To Yaron Brook, president and executive director of the Ayn Rand Institute, the stimulus is the latest example of government meddling in free markets to subsidize uncompetitive energy sources.

Brook said the government, in setting up the grants, would distort energy markets by favoring wind, solar and other renewable sources. He compared the policy shift under the Obama administration to lawmakers' subsidizing of mortgages, which led to "enormous unintended consequences."

"We should learn from the financial crisis," Brook said. "Using tax policy to get us all into a home was probably not a good idea."

The same could be said of renewable energy, in Brook's view, because the tax policies could divert public dollars away from scalable power plants that do not rely on intermittent energy. "It is going to be disruptive, and it is going to ultimately be destructive -- particularly to entrepreneurs," he said.

Tringas countered that he regards the stimulus as a temporary solution until Congress passes a national renewable portfolio standard, which would send much simpler signals to the market, or a cap-and-trade system to regulate carbon emissions from power plants.
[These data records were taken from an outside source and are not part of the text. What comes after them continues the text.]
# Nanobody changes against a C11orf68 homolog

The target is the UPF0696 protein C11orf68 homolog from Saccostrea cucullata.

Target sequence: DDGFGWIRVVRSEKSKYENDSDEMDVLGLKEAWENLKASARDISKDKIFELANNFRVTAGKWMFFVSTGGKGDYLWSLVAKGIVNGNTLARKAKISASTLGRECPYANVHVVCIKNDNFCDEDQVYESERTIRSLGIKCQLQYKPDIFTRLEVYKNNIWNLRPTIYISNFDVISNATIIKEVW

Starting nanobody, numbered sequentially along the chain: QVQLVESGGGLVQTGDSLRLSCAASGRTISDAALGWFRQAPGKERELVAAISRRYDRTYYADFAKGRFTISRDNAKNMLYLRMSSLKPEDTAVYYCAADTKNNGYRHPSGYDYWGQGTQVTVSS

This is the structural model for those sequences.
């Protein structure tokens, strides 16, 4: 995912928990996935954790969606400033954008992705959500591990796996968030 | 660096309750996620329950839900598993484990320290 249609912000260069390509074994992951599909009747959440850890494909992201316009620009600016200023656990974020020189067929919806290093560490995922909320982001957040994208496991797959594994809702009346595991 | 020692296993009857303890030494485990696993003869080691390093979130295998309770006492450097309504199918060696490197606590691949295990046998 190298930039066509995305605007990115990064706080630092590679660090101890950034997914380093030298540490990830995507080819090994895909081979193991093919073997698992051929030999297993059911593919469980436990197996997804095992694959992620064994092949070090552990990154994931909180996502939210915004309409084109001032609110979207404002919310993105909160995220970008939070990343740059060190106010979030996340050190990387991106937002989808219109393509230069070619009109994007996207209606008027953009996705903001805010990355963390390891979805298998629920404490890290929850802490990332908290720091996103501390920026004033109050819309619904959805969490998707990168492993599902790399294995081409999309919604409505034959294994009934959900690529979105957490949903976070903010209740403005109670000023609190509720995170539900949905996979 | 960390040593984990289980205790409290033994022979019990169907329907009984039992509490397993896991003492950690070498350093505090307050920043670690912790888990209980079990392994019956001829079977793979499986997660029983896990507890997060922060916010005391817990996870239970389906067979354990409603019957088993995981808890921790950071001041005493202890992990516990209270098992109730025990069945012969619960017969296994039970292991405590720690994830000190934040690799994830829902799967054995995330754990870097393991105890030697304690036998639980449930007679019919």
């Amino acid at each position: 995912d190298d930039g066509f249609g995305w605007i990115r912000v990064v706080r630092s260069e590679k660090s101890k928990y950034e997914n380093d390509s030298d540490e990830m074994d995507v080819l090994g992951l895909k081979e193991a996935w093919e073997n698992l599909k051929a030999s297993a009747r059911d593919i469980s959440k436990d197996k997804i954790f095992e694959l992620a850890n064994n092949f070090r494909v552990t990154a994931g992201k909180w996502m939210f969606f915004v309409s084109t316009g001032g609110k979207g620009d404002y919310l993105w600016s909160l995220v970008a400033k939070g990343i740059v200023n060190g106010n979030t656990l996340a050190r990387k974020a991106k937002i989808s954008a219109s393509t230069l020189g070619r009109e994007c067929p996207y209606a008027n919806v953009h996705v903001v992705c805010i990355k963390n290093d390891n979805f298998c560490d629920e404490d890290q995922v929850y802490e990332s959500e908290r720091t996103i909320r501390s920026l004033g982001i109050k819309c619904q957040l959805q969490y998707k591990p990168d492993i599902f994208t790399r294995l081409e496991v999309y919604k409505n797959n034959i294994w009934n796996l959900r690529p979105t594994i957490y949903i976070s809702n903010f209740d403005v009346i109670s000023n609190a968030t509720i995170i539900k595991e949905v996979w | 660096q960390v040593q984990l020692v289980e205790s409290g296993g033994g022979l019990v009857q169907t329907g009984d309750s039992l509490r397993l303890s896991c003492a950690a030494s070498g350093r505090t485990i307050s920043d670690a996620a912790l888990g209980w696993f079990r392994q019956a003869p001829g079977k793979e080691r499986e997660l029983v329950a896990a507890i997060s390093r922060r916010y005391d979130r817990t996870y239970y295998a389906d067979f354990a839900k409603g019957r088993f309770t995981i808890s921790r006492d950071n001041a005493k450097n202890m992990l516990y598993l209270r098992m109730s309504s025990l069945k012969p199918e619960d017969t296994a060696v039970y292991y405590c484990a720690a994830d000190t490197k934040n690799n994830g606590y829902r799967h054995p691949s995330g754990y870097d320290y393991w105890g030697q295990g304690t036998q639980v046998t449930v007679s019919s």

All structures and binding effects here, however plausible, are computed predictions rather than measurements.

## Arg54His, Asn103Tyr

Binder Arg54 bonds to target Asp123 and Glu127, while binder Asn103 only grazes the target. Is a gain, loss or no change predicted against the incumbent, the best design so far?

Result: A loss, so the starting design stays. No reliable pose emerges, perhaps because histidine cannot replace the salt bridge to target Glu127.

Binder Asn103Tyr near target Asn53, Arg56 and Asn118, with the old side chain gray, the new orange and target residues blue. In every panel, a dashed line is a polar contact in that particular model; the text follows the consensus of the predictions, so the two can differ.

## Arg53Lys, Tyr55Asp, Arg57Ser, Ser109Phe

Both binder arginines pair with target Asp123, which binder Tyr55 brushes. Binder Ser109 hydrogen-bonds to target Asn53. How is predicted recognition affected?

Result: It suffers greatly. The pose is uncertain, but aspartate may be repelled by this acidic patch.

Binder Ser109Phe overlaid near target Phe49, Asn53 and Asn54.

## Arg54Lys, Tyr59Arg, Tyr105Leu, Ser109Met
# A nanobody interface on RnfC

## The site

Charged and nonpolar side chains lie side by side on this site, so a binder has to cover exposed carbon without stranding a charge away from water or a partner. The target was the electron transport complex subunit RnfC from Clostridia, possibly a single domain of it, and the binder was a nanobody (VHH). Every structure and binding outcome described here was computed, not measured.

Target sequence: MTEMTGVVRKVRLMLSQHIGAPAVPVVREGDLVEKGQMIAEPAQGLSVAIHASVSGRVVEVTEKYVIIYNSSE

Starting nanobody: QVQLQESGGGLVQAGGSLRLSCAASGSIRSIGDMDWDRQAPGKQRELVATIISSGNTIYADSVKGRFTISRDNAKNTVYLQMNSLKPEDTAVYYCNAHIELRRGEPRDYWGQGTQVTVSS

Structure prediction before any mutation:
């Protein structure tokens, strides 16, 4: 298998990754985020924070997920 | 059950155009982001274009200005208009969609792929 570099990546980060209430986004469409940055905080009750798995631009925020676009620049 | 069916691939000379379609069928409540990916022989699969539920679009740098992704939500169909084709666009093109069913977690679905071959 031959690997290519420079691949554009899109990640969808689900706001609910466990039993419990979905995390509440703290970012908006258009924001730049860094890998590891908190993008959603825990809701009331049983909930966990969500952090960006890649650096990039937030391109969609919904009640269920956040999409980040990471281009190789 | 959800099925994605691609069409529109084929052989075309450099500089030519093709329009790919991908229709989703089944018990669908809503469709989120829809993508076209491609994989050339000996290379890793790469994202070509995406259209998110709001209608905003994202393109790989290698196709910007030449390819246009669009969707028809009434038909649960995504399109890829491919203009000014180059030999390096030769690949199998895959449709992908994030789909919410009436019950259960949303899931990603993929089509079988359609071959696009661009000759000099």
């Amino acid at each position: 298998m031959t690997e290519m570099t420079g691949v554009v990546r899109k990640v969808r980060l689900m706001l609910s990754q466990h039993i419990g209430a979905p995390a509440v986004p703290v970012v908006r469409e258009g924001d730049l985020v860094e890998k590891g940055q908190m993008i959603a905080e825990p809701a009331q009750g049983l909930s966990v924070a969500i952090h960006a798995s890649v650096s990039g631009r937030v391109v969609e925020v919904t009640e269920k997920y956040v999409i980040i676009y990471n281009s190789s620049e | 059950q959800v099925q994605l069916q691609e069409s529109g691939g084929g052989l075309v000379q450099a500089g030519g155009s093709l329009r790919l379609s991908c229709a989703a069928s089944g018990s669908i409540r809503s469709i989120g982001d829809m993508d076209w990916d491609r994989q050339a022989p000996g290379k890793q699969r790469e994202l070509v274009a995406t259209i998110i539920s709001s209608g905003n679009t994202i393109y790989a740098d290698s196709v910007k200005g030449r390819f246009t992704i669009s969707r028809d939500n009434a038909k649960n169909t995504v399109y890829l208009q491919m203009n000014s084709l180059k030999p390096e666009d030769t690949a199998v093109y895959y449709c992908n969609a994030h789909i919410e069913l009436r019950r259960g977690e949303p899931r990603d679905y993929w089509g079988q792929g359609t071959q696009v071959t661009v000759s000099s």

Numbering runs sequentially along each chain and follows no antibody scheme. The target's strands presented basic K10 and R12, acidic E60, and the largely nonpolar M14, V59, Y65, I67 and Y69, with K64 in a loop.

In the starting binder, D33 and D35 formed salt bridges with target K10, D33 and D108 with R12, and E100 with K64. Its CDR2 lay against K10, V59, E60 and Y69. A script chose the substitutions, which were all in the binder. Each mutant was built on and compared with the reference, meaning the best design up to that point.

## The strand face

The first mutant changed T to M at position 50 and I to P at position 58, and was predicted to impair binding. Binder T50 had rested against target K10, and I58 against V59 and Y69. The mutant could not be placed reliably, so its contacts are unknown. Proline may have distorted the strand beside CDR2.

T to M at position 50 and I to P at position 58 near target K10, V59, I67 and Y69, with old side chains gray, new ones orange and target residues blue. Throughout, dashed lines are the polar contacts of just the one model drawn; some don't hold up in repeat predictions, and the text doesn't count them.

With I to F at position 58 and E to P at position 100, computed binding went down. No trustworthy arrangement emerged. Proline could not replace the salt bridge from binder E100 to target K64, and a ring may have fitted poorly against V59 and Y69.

He added that he does not believe in government meddling, but he does think lawmakers need to account somehow for the cost of carbon.

"This is enough to keep the wind industry moving forward," Tringas said of the stimulus. "It's enough to prevent the catastrophic collapse that might have happened."

He added, "There was a big problem with the primary source of capital essentially evaporating."

That is just fine for Brook, who said he doubts the science behind climate change and views carbon policy as a giant waste of money.

"I don't believe there's an externality cost to CO2," he told Tringas.

'Dead as hell'

So how badly is the sector hurting? Oil tycoon turned wind speculator T. Boone Pickens recently described the wind market as "dead as hell" to the Wall Street Journal. Richard Saunders, director of project development at GreenHunter Renewable Power, said Pickens was not far off.

Saunders estimates that in 2009, about 4,000 megawatts in new wind capacity will come online. That would be down significantly from the 8,400 MW built last year. And much of the new capacity is "really just things that are carrying over" from permits already issued in 2008.

"They've slowed down their activities tremendously," Saunders said. "They can't get the money."

While Saunders is optimistic that activity will pick up by the end of the year, Geoff Sharples, principal of renewable energy at Google Inc., is not so sure.

"The stimulus is intended to make 2009 not a terrible year," Sharples told attendees at the cleantech conference. "But it's pretty hard to tell how many banks are looking at this and thinking, 'How are we going to come in and make this play?'"

Gregory Jenner, a former tax specialist at Treasury and a partner at Stoel Rives LLP, said Treasury staff members are writing rules for the cash grant program as fast as they can. Jenner said he has talked to staff and expects "something coming out of Treasury very very quickly."

"The bad news is they've never done anything like this before," Jenner added, in a note of warning. "They're trying to figure out how it works."